### Directions
The answer should contain only the lines running from the line with "## 10. F58I" to the end of the material, reproduced verbatim.

### Raw data
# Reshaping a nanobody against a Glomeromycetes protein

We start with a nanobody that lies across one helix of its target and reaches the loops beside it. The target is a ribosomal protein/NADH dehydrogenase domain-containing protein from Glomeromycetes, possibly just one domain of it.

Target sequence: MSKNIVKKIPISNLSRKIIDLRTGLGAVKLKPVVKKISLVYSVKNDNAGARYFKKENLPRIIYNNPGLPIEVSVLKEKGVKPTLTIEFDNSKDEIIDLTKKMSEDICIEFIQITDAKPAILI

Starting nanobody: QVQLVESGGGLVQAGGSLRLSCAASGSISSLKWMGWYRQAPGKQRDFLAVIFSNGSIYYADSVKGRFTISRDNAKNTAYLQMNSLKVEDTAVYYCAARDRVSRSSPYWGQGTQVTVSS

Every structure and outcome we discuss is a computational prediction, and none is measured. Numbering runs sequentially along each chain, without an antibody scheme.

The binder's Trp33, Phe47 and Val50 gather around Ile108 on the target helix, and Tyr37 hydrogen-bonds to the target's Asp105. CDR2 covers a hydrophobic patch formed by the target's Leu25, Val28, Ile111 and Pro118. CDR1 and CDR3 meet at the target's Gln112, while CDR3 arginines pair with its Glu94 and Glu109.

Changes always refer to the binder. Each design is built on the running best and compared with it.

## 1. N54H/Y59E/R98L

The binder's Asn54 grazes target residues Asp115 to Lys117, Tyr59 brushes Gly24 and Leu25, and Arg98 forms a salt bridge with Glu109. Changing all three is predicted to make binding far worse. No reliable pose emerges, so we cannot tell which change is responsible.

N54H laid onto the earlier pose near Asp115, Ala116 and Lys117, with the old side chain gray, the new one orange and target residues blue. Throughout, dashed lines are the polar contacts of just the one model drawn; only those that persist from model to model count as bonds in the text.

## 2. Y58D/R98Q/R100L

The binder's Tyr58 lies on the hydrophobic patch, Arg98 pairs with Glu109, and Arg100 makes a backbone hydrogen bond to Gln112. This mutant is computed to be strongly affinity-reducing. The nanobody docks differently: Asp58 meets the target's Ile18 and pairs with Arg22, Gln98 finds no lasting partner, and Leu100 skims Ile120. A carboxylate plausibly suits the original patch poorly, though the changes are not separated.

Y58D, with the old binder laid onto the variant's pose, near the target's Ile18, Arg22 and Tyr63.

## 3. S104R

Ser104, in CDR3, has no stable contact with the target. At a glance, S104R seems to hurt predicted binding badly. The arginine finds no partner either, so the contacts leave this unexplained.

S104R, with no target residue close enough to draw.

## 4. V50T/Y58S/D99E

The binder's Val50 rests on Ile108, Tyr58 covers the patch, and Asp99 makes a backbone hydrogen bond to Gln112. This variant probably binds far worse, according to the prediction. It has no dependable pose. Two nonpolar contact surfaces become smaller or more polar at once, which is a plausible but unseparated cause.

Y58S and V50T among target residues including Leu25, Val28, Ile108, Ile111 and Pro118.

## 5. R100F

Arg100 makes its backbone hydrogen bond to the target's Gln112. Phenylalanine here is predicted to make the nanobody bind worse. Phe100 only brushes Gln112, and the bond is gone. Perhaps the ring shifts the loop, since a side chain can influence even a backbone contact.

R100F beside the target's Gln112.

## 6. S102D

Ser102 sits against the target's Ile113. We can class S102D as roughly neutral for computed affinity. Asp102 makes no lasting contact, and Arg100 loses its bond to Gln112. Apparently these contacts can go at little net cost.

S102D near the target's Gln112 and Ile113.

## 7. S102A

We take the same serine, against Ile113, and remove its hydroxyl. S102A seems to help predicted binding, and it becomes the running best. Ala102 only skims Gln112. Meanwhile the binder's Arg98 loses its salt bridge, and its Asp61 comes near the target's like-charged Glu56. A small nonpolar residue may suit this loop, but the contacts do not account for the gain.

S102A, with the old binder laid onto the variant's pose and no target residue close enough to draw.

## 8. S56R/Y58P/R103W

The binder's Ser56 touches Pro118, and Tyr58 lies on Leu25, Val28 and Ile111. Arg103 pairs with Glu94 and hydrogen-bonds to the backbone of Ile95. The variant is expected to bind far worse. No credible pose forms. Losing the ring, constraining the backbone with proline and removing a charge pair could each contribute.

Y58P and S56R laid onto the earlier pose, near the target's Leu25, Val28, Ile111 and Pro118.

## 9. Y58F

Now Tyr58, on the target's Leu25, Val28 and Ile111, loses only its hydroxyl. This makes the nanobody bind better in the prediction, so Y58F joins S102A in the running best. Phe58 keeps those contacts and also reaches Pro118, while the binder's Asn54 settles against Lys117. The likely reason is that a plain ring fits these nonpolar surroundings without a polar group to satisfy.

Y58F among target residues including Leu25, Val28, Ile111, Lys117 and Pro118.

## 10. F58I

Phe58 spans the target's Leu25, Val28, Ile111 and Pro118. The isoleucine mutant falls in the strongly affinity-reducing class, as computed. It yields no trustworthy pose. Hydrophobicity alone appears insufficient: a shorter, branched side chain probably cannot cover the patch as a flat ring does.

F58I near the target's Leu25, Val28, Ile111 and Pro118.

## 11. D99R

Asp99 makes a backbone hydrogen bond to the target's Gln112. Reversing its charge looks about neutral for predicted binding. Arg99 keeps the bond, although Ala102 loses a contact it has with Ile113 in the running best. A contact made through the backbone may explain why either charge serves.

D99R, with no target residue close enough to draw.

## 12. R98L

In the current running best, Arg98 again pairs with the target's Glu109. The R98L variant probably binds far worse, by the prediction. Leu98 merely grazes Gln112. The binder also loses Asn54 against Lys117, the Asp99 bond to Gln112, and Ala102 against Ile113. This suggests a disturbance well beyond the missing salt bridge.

### Task output
## 10. F58I

Phe58 spans the target's Leu25, Val28, Ile111 and Pro118. The isoleucine mutant falls in the strongly affinity-reducing class, as computed. It yields no trustworthy pose. Hydrophobicity alone appears insufficient: a shorter, branched side chain probably cannot cover the patch as a flat ring does.

F58I near the target's Leu25, Val28, Ile111 and Pro118.

## 11. D99R

Asp99 makes a backbone hydrogen bond to the target's Gln112. Reversing its charge looks about neutral for predicted binding. Arg99 keeps the bond, although Ala102 loses a contact it has with Ile113 in the running best. A contact made through the backbone may explain why either charge serves.

D99R, with no target residue close enough to draw.

## 12. R98L

In the current running best, Arg98 again pairs with the target's Glu109. The R98L variant probably binds far worse, by the prediction. Leu98 merely grazes Gln112. The binder also loses Asn54 against Lys117, the Asp99 bond to Gln112, and Ala102 against Ile113. This suggests a disturbance well beyond the missing salt bridge.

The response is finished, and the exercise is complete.